(MATERIALS PROVIDED)

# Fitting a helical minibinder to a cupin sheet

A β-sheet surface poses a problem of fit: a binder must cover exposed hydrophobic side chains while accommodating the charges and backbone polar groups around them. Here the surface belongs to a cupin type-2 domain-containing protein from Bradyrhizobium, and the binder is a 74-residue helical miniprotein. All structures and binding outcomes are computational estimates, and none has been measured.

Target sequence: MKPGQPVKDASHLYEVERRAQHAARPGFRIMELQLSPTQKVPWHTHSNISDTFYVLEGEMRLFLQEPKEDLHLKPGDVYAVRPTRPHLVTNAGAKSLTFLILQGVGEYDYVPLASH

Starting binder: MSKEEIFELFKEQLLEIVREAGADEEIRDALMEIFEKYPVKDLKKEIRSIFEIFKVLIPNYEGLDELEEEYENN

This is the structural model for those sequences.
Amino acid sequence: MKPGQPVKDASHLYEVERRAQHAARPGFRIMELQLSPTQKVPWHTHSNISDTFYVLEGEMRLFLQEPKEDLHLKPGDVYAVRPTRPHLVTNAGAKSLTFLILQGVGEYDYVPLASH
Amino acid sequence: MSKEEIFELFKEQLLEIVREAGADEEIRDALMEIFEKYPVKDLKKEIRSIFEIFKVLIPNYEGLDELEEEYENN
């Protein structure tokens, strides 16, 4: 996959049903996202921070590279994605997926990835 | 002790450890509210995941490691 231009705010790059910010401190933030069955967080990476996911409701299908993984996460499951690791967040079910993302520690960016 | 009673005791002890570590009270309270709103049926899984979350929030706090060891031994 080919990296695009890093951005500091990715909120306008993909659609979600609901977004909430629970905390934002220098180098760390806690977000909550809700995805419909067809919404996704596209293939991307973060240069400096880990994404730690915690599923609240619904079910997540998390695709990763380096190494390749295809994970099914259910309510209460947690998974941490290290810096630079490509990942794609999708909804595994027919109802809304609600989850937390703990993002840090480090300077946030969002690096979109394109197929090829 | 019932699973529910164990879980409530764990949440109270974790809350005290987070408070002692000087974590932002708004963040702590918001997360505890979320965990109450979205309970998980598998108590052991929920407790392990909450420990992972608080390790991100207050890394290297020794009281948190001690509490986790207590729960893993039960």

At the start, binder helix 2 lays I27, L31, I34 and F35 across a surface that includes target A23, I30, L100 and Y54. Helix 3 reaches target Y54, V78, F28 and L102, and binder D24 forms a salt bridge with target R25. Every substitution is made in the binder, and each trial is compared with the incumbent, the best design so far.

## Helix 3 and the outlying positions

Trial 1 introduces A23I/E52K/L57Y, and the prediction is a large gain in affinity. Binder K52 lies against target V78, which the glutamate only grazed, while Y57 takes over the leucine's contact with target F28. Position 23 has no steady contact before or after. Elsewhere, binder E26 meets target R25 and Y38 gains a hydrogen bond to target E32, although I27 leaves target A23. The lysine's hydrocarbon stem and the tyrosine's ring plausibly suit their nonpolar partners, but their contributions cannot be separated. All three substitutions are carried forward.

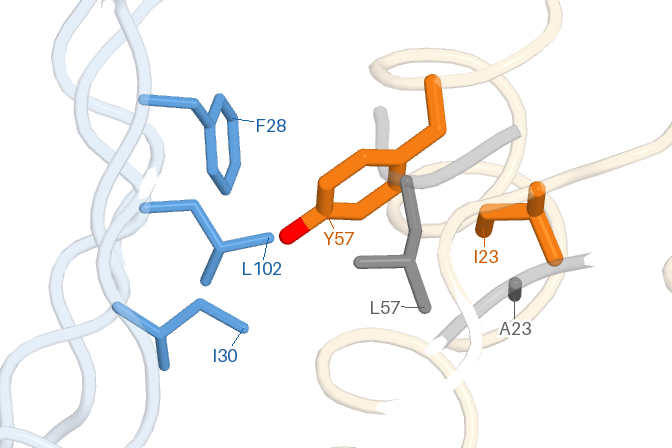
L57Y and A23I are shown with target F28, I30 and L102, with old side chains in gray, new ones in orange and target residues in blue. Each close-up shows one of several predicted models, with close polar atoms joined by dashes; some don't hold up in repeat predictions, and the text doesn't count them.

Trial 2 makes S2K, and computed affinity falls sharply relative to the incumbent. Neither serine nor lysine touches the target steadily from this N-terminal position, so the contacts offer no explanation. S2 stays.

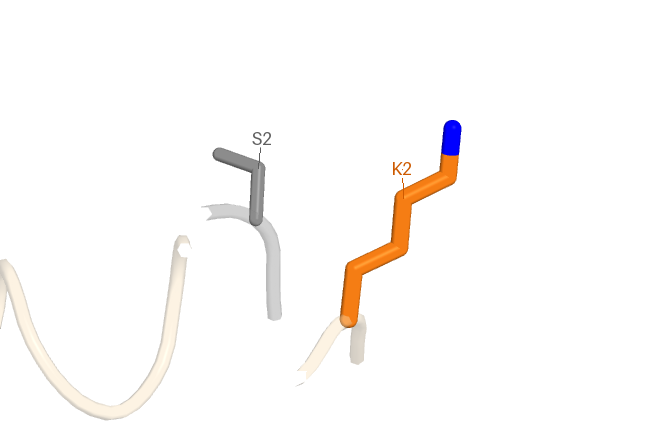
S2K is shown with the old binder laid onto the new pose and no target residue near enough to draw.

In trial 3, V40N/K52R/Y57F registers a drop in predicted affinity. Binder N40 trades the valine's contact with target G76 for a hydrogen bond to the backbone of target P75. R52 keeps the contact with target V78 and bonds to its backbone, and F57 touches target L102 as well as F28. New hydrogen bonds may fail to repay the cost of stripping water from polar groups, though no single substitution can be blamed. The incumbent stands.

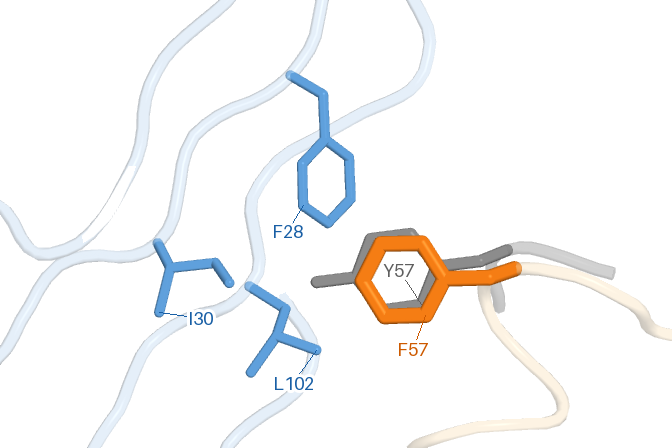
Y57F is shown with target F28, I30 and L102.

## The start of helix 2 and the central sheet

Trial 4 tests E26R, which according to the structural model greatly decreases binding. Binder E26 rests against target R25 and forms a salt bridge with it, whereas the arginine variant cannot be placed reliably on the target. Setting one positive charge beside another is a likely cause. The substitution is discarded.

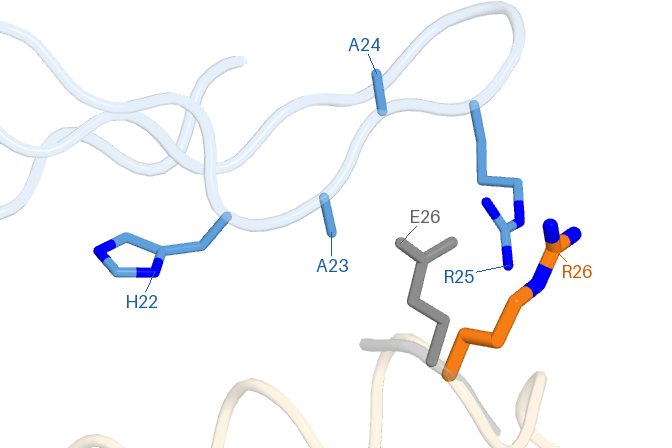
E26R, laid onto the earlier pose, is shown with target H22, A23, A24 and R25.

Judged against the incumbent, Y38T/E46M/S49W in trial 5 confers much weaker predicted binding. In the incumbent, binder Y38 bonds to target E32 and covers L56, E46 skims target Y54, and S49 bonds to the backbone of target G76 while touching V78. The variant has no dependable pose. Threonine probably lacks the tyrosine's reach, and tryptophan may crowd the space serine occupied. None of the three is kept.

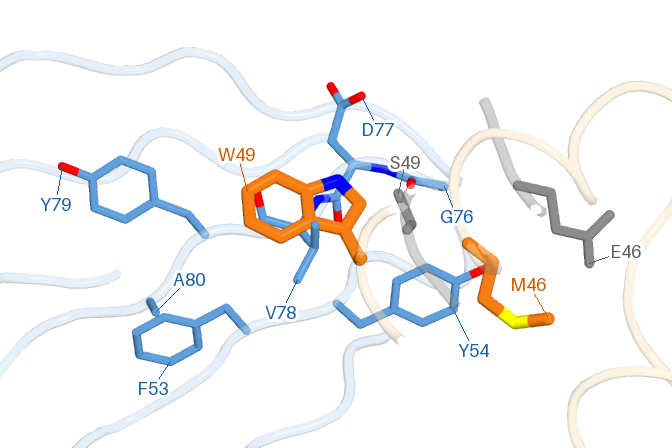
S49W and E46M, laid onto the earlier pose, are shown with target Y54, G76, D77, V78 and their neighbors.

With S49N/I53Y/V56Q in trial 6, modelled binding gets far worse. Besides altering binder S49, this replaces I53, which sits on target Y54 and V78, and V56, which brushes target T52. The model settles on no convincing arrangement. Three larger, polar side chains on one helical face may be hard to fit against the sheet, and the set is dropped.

(End MATERIALS PROVIDED)

*WHAT TO WORK ON*
Extract from the listing above the lines between the line containing "structure tokens, strides" and the line containing "## Helix 3 and the outlying positions", keeping both of those lines. Output nothing else.

*SOLUTION TO THIS EXERCISE*
């Protein structure tokens, strides 16, 4: 996959049903996202921070590279994605997926990835 | 002790450890509210995941490691 231009705010790059910010401190933030069955967080990476996911409701299908993984996460499951690791967040079910993302520690960016 | 009673005791002890570590009270309270709103049926899984979350929030706090060891031994 080919990296695009890093951005500091990715909120306008993909659609979600609901977004909430629970905390934002220098180098760390806690977000909550809700995805419909067809919404996704596209293939991307973060240069400096880990994404730690915690599923609240619904079910997540998390695709990763380096190494390749295809994970099914259910309510209460947690998974941490290290810096630079490509990942794609999708909804595994027919109802809304609600989850937390703990993002840090480090300077946030969002690096979109394109197929090829 | 019932699973529910164990879980409530764990949440109270974790809350005290987070408070002692000087974590932002708004963040702590918001997360505890979320965990109450979205309970998980598998108590052991929920407790392990909450420990992972608080390790991100207050890394290297020794009281948190001690509490986790207590729960893993039960």

At the start, binder helix 2 lays I27, L31, I34 and F35 across a surface that includes target A23, I30, L100 and Y54. Helix 3 reaches target Y54, V78, F28 and L102, and binder D24 forms a salt bridge with target R25. Every substitution is made in the binder, and each trial is compared with the incumbent, the best design so far.

## Helix 3 and the outlying positions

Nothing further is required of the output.